▸ Task description
Below this line is the material. Write out only its lines from the one containing "How do they meet?" through the one containing "Modeller: It is", both kept, exactly.

▸ Data
%%

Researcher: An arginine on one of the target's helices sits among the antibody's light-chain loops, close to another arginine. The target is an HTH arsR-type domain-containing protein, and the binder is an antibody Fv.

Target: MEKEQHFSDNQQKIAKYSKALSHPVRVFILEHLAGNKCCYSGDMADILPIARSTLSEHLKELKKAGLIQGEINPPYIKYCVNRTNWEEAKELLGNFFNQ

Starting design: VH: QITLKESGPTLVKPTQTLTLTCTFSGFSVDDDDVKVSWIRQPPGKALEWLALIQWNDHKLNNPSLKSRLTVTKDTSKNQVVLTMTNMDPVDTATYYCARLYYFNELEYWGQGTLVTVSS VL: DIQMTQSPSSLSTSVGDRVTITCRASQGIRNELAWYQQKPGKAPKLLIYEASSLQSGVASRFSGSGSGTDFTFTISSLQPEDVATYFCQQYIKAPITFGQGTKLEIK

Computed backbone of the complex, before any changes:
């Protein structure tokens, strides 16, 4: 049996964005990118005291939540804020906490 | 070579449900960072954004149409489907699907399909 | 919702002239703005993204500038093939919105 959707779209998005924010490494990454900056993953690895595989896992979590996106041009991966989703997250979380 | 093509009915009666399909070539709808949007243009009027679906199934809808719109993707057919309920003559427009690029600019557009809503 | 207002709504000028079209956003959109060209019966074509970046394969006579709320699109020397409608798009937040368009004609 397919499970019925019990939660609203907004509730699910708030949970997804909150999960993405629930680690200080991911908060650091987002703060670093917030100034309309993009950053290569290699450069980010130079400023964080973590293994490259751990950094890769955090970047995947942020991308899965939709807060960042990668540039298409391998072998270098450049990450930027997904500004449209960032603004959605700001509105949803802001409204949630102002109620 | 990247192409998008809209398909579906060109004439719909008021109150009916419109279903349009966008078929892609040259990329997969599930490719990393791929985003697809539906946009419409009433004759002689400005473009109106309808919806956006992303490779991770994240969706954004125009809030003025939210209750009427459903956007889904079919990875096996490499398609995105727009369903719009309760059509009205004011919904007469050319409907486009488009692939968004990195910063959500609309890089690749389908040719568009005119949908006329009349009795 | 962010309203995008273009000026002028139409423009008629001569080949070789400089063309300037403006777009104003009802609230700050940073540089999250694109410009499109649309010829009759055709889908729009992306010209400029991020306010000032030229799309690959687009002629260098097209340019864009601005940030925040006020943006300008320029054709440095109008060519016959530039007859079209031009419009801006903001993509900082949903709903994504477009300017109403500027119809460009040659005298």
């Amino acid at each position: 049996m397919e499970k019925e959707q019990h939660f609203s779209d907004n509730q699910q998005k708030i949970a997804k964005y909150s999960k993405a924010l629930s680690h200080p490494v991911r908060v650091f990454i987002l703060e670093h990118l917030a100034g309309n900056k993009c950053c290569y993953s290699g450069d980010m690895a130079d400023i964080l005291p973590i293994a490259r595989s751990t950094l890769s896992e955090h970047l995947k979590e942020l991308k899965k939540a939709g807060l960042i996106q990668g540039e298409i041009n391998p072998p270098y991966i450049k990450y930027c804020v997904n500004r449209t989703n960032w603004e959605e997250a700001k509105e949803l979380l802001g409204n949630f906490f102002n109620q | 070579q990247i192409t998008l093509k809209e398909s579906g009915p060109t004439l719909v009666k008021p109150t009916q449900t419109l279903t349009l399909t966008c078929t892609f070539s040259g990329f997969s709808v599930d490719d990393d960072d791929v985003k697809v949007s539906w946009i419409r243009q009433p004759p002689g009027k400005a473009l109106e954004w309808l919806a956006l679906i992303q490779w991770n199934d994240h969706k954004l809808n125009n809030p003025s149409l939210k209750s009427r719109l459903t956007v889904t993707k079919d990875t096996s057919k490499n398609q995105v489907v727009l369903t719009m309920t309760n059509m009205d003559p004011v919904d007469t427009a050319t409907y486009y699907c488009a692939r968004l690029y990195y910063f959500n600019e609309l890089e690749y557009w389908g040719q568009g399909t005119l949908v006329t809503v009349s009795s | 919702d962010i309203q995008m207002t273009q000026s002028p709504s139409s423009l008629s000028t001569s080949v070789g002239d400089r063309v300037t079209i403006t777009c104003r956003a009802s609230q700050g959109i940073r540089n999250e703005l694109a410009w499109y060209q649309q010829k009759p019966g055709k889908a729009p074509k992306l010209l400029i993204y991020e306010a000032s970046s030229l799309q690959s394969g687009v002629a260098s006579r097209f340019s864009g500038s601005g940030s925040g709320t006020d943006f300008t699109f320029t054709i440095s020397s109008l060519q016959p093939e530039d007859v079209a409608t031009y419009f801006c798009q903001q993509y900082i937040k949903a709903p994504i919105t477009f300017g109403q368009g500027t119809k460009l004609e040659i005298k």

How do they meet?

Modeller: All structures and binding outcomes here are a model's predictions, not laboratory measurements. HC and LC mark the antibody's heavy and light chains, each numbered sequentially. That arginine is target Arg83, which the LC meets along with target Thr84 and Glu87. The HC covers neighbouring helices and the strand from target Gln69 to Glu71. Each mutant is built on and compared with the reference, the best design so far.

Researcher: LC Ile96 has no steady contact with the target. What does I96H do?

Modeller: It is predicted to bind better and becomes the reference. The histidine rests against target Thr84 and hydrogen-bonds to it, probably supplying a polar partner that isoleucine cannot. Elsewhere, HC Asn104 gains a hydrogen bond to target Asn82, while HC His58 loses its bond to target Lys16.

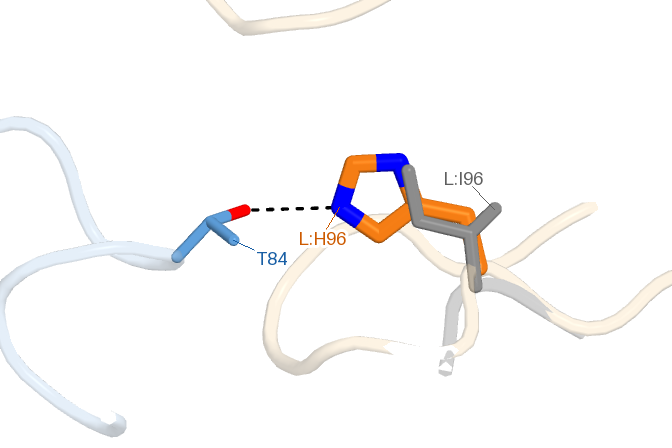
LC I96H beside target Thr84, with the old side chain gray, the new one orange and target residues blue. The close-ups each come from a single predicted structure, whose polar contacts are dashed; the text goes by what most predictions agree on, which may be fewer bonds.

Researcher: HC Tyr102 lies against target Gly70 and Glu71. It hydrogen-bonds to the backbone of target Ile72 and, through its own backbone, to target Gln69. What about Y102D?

%%
%%

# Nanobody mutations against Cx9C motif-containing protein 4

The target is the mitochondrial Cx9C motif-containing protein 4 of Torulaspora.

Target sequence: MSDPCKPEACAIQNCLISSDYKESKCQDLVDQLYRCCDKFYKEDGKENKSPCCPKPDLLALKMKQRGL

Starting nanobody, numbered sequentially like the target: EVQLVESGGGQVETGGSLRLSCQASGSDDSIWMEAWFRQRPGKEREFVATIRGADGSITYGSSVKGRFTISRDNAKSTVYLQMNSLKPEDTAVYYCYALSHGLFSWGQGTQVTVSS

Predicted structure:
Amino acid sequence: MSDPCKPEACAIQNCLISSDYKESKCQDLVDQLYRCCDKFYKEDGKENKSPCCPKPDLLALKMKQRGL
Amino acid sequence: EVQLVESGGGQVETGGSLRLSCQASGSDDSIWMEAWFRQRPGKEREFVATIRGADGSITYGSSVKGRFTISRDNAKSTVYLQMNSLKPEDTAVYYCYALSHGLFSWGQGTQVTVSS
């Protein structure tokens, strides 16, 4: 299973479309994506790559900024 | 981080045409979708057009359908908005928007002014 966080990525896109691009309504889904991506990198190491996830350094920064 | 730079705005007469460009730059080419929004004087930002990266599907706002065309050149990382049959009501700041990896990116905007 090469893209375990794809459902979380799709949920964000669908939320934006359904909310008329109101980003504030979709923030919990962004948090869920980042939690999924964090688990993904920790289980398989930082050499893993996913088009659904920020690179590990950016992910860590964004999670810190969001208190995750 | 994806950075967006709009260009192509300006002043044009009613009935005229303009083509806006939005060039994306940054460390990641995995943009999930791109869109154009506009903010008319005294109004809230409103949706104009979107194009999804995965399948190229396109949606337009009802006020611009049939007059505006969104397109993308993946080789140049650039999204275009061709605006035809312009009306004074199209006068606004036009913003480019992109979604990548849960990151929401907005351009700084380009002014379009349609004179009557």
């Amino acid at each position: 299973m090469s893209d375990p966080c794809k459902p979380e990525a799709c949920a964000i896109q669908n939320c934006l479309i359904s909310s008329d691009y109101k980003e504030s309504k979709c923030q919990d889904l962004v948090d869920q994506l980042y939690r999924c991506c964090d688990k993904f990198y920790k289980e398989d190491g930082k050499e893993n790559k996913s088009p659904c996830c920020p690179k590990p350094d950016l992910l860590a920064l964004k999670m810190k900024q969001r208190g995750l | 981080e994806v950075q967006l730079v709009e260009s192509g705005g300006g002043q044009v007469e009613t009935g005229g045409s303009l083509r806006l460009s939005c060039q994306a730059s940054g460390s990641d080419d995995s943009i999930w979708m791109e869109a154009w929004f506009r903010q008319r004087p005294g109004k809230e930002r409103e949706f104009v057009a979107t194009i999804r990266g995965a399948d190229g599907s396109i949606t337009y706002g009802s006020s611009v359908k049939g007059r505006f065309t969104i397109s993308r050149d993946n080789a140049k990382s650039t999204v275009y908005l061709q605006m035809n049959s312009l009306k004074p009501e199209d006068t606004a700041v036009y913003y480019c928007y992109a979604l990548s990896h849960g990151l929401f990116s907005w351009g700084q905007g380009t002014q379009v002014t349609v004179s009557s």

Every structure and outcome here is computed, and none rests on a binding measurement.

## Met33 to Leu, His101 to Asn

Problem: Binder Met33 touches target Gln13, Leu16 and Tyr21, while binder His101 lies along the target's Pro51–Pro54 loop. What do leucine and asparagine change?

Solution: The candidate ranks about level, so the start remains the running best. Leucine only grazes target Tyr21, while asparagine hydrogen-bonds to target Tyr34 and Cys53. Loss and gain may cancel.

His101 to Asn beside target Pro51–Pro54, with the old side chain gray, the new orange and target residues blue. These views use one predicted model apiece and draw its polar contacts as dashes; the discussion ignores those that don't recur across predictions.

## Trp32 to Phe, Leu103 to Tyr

%%

▸ Result for this exercise
How do they meet?

Modeller: All structures and binding outcomes here are a model's predictions, not laboratory measurements. HC and LC mark the antibody's heavy and light chains, each numbered sequentially. That arginine is target Arg83, which the LC meets along with target Thr84 and Glu87. The HC covers neighbouring helices and the strand from target Gln69 to Glu71. Each mutant is built on and compared with the reference, the best design so far.

Researcher: LC Ile96 has no steady contact with the target. What does I96H do?

Modeller: It is predicted to bind better and becomes the reference. The histidine rests against target Thr84 and hydrogen-bonds to it, probably supplying a polar partner that isoleucine cannot. Elsewhere, HC Asn104 gains a hydrogen bond to target Asn82, while HC His58 loses its bond to target Lys16.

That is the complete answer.